Over the years Perry never cheated again. He’d decided, since it was a one-night stand which he never intended to repeat, he simply wouldn’t speak of it. He sent as much money as he could hide from Marge. He felt it was his duty, and every time he sent the money he would apologize silently to Marge again and again, even though she never learnt the truth.
Until last night.
Elton’s stripper mother, raised him in a trailer outside Vegas near a commune in Nevada. Elton killed her and his sisters at the age of twenty and went to prison. For reasons unknown to Perry, Elton was out of jail now and in Canada. How he got across the border with ex-con on his resume, Perry couldn’t figure out, but he was here nonetheless and he was coming after his father.
He knew because he’d seen Elton following him. Three different times, he’d seen Elton standing across the street, watching the house.
That night - last night - he’d told Marge, and they’d fought.
As with anything in life, there were consequences from the actions that you take. Now he was about to receive his, through the pain in her eyes.
He gestured towards her. “Marge, I’m sorry—”
“Perry, oh Perry,” she said, stumbling forward a little, her voice cracking.
He watched her go past him and into the hallway. Perry took a deep breath and then followed. He would have to work hard to make his peace with her.
He would have to let her deal with this any way she saw fit, because the truth was she didn’t actually deserve to be walloped in the cheek by the end of a broom.

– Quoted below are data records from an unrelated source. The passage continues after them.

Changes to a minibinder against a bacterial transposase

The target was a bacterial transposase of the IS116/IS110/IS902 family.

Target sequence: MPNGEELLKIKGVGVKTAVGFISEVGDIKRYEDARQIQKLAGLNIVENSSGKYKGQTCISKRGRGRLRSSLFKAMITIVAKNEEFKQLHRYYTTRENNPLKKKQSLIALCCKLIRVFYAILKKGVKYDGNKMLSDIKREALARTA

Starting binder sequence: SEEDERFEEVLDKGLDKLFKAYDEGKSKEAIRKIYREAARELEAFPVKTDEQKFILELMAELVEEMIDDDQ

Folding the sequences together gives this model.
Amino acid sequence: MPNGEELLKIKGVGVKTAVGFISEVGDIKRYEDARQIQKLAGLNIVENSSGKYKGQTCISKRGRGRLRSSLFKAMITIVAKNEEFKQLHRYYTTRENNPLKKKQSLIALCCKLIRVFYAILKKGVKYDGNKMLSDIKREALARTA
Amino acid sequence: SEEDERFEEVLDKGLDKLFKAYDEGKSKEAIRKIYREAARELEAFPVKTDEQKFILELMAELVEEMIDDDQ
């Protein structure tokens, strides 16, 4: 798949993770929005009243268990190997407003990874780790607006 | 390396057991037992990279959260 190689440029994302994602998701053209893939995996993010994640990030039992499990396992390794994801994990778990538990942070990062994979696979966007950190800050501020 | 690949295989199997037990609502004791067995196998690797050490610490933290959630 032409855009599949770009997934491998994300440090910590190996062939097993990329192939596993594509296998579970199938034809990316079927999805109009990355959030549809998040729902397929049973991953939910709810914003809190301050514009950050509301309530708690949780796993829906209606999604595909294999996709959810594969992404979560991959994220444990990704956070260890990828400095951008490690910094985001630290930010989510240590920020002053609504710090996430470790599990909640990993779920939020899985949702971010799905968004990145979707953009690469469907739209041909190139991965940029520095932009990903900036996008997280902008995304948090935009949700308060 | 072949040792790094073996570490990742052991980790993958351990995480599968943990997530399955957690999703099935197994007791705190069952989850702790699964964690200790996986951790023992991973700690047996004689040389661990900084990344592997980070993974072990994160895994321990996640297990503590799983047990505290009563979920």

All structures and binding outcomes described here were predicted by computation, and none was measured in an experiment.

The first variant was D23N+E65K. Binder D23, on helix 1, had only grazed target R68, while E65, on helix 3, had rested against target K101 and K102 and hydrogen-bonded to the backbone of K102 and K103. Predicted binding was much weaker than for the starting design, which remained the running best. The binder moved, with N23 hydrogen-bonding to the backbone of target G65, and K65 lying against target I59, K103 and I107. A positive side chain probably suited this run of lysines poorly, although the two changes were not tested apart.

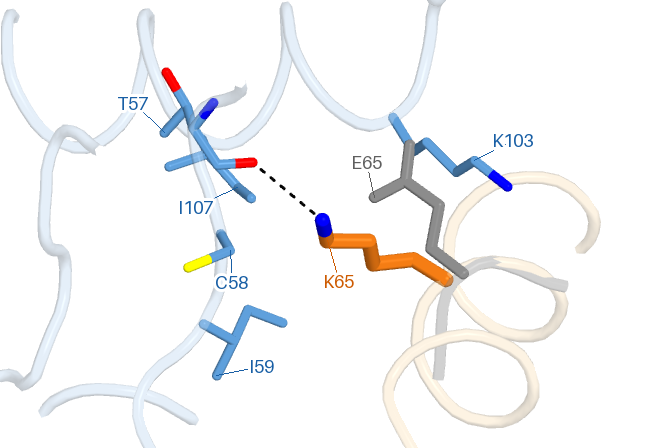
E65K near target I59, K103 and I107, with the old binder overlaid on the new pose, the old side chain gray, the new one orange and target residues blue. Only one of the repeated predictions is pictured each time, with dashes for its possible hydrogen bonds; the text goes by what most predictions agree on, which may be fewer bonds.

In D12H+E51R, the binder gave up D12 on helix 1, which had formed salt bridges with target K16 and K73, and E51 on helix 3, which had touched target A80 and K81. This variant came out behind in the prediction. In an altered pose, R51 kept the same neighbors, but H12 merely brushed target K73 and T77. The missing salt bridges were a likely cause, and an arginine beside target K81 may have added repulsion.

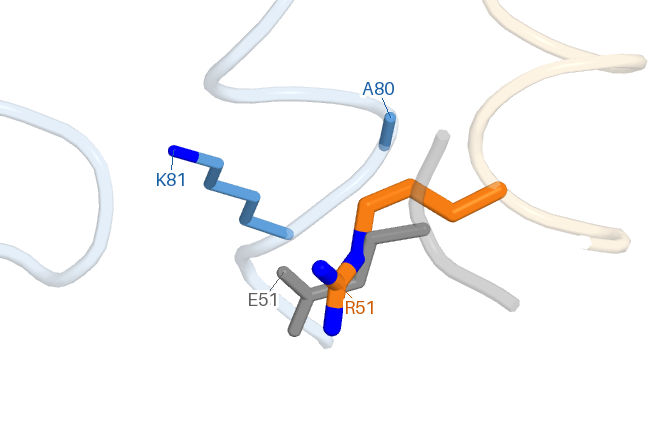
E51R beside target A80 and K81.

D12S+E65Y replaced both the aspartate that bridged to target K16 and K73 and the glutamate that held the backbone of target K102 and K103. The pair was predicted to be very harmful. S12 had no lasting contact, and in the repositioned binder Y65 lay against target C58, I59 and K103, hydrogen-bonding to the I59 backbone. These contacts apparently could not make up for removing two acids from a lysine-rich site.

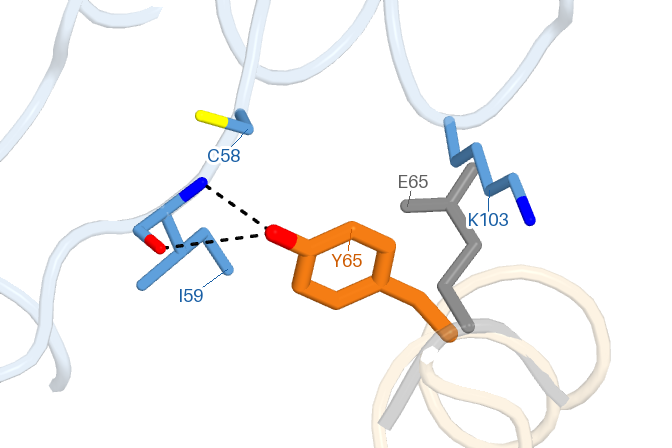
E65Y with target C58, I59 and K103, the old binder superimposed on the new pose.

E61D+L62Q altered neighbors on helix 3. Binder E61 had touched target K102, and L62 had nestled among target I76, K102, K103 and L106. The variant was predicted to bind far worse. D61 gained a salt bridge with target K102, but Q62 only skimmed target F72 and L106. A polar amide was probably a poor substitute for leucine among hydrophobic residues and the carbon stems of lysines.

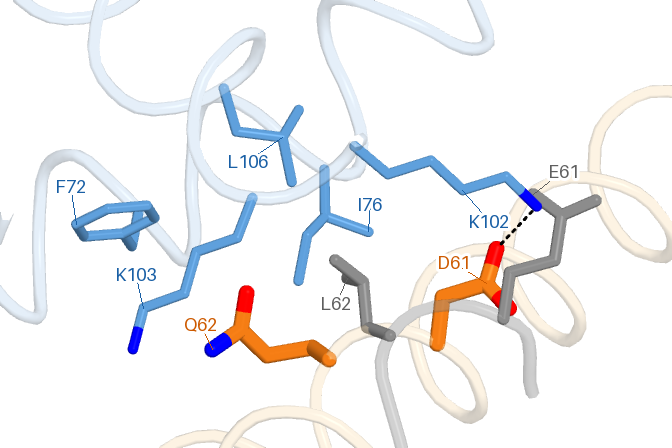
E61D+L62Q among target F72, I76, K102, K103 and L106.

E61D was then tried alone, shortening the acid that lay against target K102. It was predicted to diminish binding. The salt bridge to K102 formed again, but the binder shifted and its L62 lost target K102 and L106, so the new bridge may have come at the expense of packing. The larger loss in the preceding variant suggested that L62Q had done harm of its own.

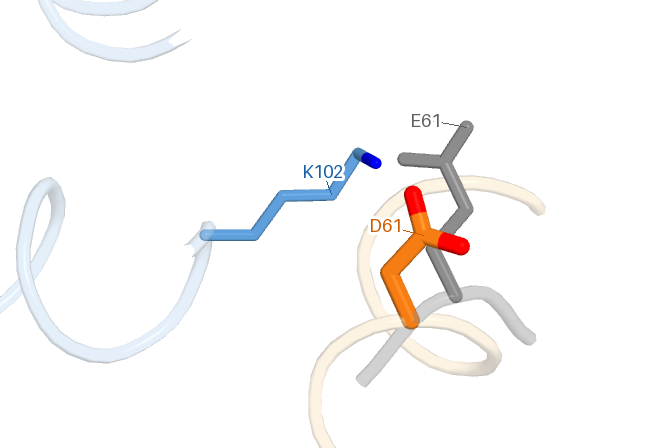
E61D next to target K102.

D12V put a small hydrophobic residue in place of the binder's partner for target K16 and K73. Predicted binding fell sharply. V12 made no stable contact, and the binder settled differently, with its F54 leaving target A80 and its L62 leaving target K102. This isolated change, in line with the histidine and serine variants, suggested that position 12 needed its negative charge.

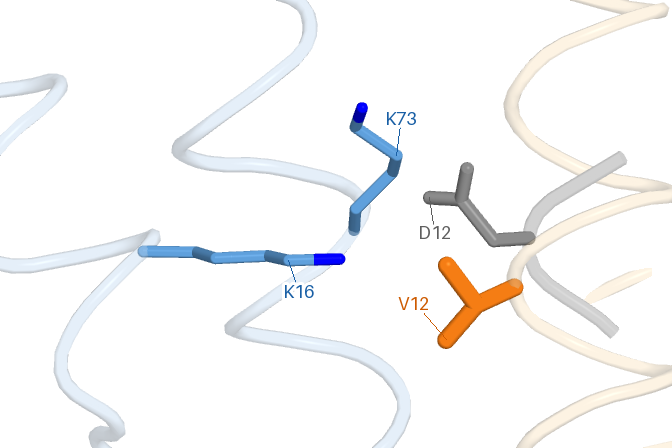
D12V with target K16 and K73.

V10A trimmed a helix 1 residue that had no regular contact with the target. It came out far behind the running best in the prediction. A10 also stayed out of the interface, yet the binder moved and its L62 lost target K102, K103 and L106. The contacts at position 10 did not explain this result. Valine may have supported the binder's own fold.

But then he needed to convince her to pack up and move to a hotel. Elton knew where they lived. He’d be back, and the next time he would kill them.
Perry followed her to the stairs. As he reached the bottom, he heard a faint clacking sound, sharpening with each step. He looked down at black dress shoes on his feet. He touched the suit jacket and shirt that rested on his shoulders.
He was losing his mind. There was no way he could have gotten dressed without knowing about it, especially not in clothes that he didn’t even own. He could dismiss the extremely fast clock in the kitchen as dementia, or the wonderful health he was experiencing. He could possibly get checked for a brain tumor, or something else of mild importance. But suddenly being dressed for the Royal Ball in clothes he’d never seen before was something else entirely.
He scoured the downstairs and found Marge in the reading room. She had a newspaper raised in front of her face. He took it as a cue to keep his distance. The chair in the corner was his usual one. It sat beside the phone table. While he waited for Marge to come around, maybe he would phone the police to let them know that he’d seen Elton watching the house. Marge would hear his voice, and she’d be able to hear what he was saying to the police about how dangerous Elton was. Maybe she would put their safety over her anger, and talk to him. It would also make her acknowledge his presence, and remind her that the man she married forty-five years ago was still in the room. The man who’d made one mistake and was willing to pay any price for it. His wife wasn’t a currency that he was willing to spend though. He could never lose her.